The FA pathway is indispensable for PGC proliferation and fertility. (A) Alkaline phosphatase staining of whole-mount or genital ridges from wild-type and Fanci^−/− mice and PGC counts at various embryonic stages as indicated. The reddish-brown spots indicate PGCs. n = 15/10/13/16/12/14 embryos. (B) Immunofluorescence staining of cyclin B1 and EdU incorporation in E11.5 wild-type and Fanci^−/− genital ridges to evaluate the cell cycle progression of PGCs (G1, cyclin B1 negative; S, EdU positive; G2, cyclin B1 strongly positive in cytoplasm; M, cyclin B1 accumulation in the nucleus). n = 5/5 embryos. (C) Cleaved PARP1 immunostaining (an apoptotic marker) in E11.5 wild-type and Fanci^−/− genital ridges to evaluate the apoptotic PGCs (STELLA and cleaved PARP1 double positive). n = 5/5 embryos. (D) Representative images of p-p53 immunostaining and quantification of the percentage of p-p53–positive PGCs in E11.5 genital ridges from wild-type and Fanci^−/− embryos. n = 6/6 embryos. (E) Deletion of p53 to rescue the reduction in the number of PGCs in E11.5 Fanci^−/− embryos. STELLA immunostaining to quantify the PGC number in the genital ridges with the indicated genotypes. n = 6/5/6/6 embryos. (F) Hematoxylin and eosin staining of wild-type and Fanci^−/− paraffin sections of ovaries from 12-wk-old females and testes and epididymis from 10-wk-old males. Alkaline phosphatase staining or STELLA positivity indicates PGC. Data points from individual embryos are presented as dots.

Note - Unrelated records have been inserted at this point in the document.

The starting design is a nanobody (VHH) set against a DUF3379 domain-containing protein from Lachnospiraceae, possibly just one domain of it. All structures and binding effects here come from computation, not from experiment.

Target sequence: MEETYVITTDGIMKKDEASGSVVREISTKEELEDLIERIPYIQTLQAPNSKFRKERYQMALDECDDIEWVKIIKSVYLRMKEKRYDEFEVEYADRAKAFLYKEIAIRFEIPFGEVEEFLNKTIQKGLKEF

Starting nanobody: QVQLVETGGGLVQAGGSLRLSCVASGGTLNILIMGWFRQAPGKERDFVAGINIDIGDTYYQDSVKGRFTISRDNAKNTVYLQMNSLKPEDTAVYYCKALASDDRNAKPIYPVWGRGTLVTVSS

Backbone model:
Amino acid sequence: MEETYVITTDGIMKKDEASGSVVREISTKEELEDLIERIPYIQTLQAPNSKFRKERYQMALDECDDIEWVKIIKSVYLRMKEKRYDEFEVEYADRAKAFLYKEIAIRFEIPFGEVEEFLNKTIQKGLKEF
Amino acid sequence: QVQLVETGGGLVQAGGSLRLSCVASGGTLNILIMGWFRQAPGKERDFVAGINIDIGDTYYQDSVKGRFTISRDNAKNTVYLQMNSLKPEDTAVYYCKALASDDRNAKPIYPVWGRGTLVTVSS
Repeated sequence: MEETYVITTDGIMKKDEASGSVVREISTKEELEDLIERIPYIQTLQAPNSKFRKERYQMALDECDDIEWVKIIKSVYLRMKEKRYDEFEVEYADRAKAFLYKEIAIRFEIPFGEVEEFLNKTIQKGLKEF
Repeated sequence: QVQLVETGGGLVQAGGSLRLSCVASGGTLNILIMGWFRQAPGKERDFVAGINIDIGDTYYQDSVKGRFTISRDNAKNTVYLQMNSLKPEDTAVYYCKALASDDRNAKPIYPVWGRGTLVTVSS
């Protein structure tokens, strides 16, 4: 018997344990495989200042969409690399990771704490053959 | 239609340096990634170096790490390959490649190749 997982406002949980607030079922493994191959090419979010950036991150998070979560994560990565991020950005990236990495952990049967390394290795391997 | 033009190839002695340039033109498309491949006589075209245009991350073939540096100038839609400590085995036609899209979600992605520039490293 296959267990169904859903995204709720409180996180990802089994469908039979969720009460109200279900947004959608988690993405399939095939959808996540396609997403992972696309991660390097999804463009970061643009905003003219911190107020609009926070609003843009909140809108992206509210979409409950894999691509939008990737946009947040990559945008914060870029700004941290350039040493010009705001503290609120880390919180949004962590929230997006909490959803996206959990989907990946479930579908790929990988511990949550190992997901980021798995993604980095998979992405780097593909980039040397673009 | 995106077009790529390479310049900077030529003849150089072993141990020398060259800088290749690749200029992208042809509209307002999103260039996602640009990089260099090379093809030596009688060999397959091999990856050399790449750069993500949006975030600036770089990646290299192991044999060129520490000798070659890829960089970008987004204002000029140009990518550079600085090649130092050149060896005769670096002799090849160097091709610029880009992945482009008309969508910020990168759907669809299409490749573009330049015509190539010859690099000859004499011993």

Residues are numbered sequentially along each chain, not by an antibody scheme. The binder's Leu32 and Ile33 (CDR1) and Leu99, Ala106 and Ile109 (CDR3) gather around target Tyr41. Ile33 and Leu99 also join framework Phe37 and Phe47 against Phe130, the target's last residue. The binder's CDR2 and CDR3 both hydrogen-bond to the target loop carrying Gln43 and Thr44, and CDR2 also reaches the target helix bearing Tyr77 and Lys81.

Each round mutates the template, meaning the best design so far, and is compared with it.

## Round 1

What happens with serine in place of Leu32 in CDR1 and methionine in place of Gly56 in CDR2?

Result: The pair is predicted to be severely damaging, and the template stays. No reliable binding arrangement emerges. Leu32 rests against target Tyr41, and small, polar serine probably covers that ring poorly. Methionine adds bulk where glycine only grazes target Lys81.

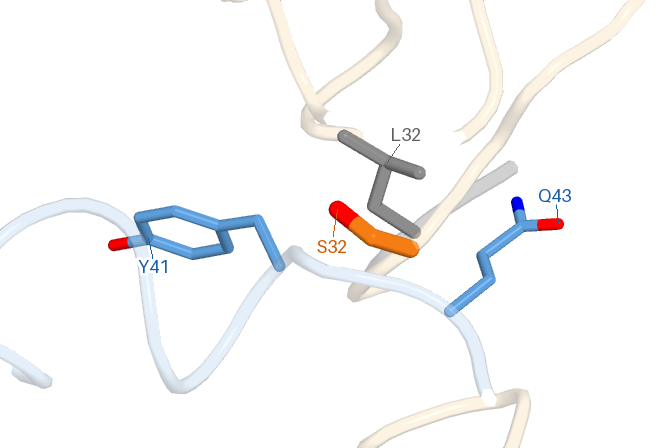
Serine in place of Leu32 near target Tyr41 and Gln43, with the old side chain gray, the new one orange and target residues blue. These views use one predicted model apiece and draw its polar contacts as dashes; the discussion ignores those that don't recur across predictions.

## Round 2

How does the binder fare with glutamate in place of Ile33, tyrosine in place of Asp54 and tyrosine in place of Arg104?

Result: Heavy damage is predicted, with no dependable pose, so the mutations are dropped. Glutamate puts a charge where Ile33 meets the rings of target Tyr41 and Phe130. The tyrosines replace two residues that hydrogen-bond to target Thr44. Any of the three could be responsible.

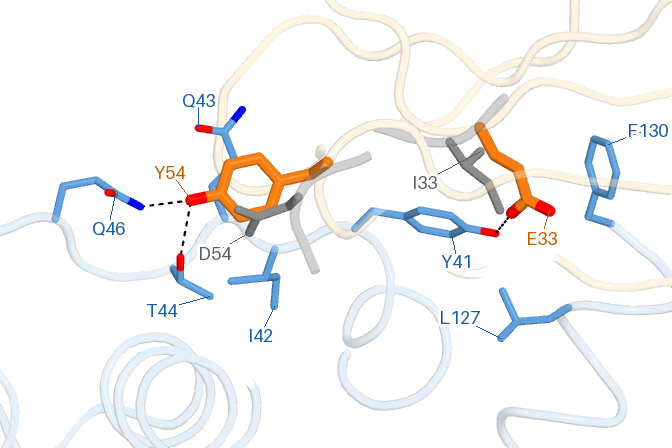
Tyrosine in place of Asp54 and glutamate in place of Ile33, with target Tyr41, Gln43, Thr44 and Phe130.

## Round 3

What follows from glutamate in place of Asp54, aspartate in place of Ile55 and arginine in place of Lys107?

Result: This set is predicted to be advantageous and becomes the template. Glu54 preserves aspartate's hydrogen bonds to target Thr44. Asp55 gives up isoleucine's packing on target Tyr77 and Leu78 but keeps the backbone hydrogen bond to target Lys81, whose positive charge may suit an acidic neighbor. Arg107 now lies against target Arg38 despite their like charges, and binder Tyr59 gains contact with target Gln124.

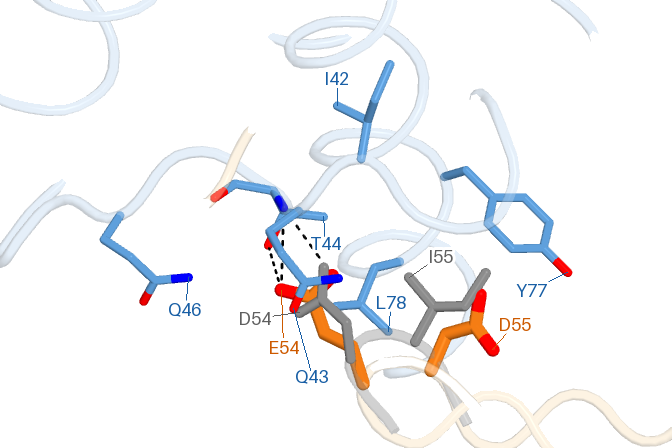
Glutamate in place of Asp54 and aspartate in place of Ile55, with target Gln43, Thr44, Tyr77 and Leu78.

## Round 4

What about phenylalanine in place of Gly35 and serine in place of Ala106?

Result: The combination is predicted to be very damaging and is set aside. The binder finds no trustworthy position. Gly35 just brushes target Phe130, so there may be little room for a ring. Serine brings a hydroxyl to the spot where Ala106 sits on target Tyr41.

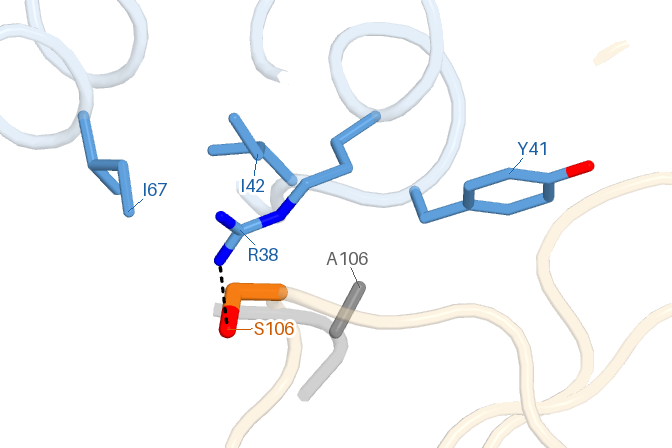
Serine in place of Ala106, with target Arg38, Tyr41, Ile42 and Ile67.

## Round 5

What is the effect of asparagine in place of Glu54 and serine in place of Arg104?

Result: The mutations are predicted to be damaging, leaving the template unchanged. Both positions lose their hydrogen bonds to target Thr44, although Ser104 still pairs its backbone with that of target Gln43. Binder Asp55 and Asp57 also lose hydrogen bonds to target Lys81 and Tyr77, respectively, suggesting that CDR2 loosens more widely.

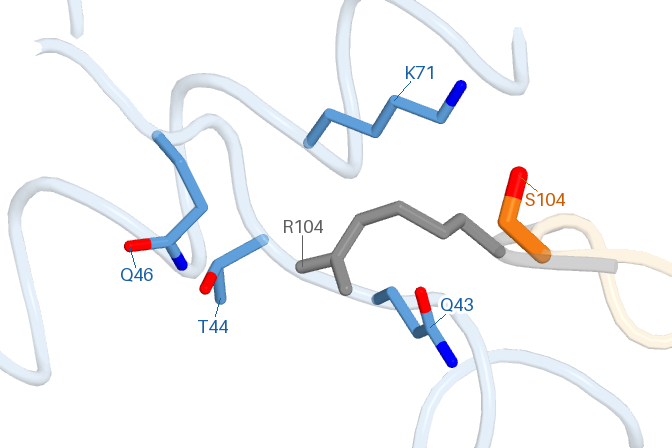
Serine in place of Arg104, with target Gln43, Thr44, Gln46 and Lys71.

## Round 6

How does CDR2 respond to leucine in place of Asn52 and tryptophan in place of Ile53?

Data are presented as the means ± SD (A–E). (Scale bars, 200 μm in A; 50 μm in B, C, E, and F; and 10 μm in D.) Arrowheads indicate representative cells. *P < 0.05, **P < 0.01, ***P < 0.001; unpaired two-tailed Student’s t test (A–E).

Fig. 6.

The working model of how the FA pathway orchestrates PGC development. PGCs encounter frequent TRCs during rapid division, and TRCs impede replication and transcription progression, causing frequent RF stalling and R-loop accumulation. Consequently, ATR kinase activates the FA pathway to handle TRCs and R-loops and stabilize stalled RFs. The obstacle is removed and forks restart following FA pathway activation to ensure faithful replication of genome, thus maintaining PGC genome stability during their active proliferation stage. When the FA pathway is disrupted, a failure to resolve TRCs and R-loops in a timely manner and destabilization of stalled forks result in fork collapse and DNA damage. The accumulation of DNA damage activates p53 signaling to trigger G2-phase arrest of PGCs. Prolonged G2 phase impairs cell expansion and ultimately leads to a dramatic loss of PGCs.